But someone did plan for this, although it might not have been Harper Lee. Ever since Watchman was announced, rumors have persisted that a younger, more mindful Lee—the one who swore not to publish anything again—wouldn’t abide any of this. At one point, the state of Alabama even got involved to assess a claim of possible “elder abuse.” How aware is Lee, really, of this new book? Does she, as her publishers insist, approve of its publication? The answers lie with Lee’s lawyer, friend, and confidante, Carter. So I traveled to Monroeville to talk with her.

Watchman mania, of course, is an offshoot of To Kill a Mockingbird mania, which has been going on for 55 years and shows no sign of slowing. The book has sold more than 40 million copies. It outsells The Catcher in the Rye and The Great Gatsby and earns Lee about $3.2 million in royalties every year. But Mockingbird doesn’t just sell well. It’s adored. The story of a young child’s realization that in the South a man could be convicted of a crime not because he’s guilty but because he’s black, and her clear-eyed conviction of how wrong that is, is as affecting now as in 1960, when it was first published.

The cover for the new book

Nowhere is this more evident than in Lee’s hometown. Monroeville is 100 miles from Montgomery, 160 miles from Birmingham, and several bars short of good cell phone reception. And yet every year about 30,000 people travel from all over the world to walk its streets, climb its old courthouse steps, and experience the real-life version of the town called Maycomb in To Kill a Mockingbird. This literary legacy has allowed Monroeville to avoid the grim fate of other dusty towns where manufacturing jobs have vanished. Everything here panders to tourists: There’s the Mockingbird Inn & Suites, Radley’s Fountain Grille (named after the character Boo Radley), and Lee Motor Co., with a mockingbird painted on its white brick wall.

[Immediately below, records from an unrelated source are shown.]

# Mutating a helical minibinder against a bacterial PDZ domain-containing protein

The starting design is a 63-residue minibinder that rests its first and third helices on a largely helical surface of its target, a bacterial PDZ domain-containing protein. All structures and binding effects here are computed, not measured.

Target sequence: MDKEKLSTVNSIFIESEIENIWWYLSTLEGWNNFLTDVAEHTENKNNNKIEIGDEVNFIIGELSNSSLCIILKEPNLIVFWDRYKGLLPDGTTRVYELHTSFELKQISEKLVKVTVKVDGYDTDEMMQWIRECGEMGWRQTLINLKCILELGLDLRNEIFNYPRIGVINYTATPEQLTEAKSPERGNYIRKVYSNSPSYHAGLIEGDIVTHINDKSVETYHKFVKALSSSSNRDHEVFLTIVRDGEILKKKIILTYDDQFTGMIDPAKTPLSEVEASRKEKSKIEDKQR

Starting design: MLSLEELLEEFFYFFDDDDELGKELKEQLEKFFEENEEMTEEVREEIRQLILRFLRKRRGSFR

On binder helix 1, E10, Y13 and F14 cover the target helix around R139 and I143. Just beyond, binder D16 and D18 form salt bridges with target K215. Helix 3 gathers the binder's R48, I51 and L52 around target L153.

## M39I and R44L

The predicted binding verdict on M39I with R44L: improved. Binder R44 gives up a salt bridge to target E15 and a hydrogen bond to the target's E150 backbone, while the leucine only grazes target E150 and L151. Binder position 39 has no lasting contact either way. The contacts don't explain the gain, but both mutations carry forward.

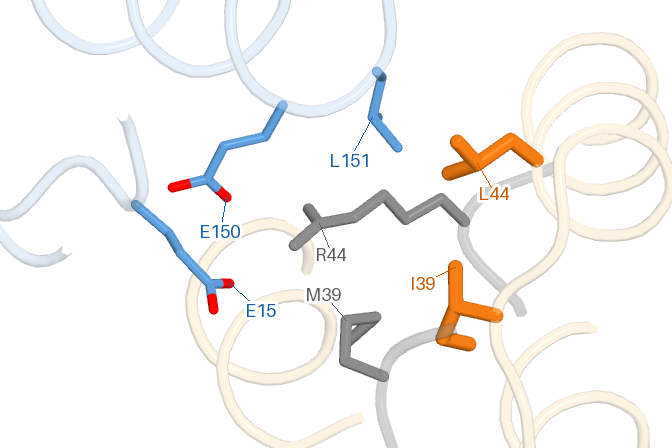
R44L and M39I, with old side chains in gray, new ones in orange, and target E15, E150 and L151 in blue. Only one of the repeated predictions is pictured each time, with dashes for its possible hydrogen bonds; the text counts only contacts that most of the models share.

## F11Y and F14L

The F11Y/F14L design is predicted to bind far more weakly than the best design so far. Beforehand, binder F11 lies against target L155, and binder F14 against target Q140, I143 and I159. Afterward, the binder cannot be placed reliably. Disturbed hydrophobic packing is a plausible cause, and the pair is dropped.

In 1991, Monroeville’s residents started performing an annual To Kill a Mockingbird play in the town’s domed courthouse, which was replicated on a Hollywood set for the 1962 film adaptation starring Gregory Peck. Today, play season generates more than $200,000 in ticket sales; the money funds the upkeep of the 111-year-old courthouse and several other historic sites around town collectively run by the Monroe County Heritage Museum. Watchman is already giving Monroeville a significant boost. “It made me a lot of money this year,” says Janet Sawyer, who runs the Courthouse Cafe, where she serves up Boo Burgers and Finch Fries.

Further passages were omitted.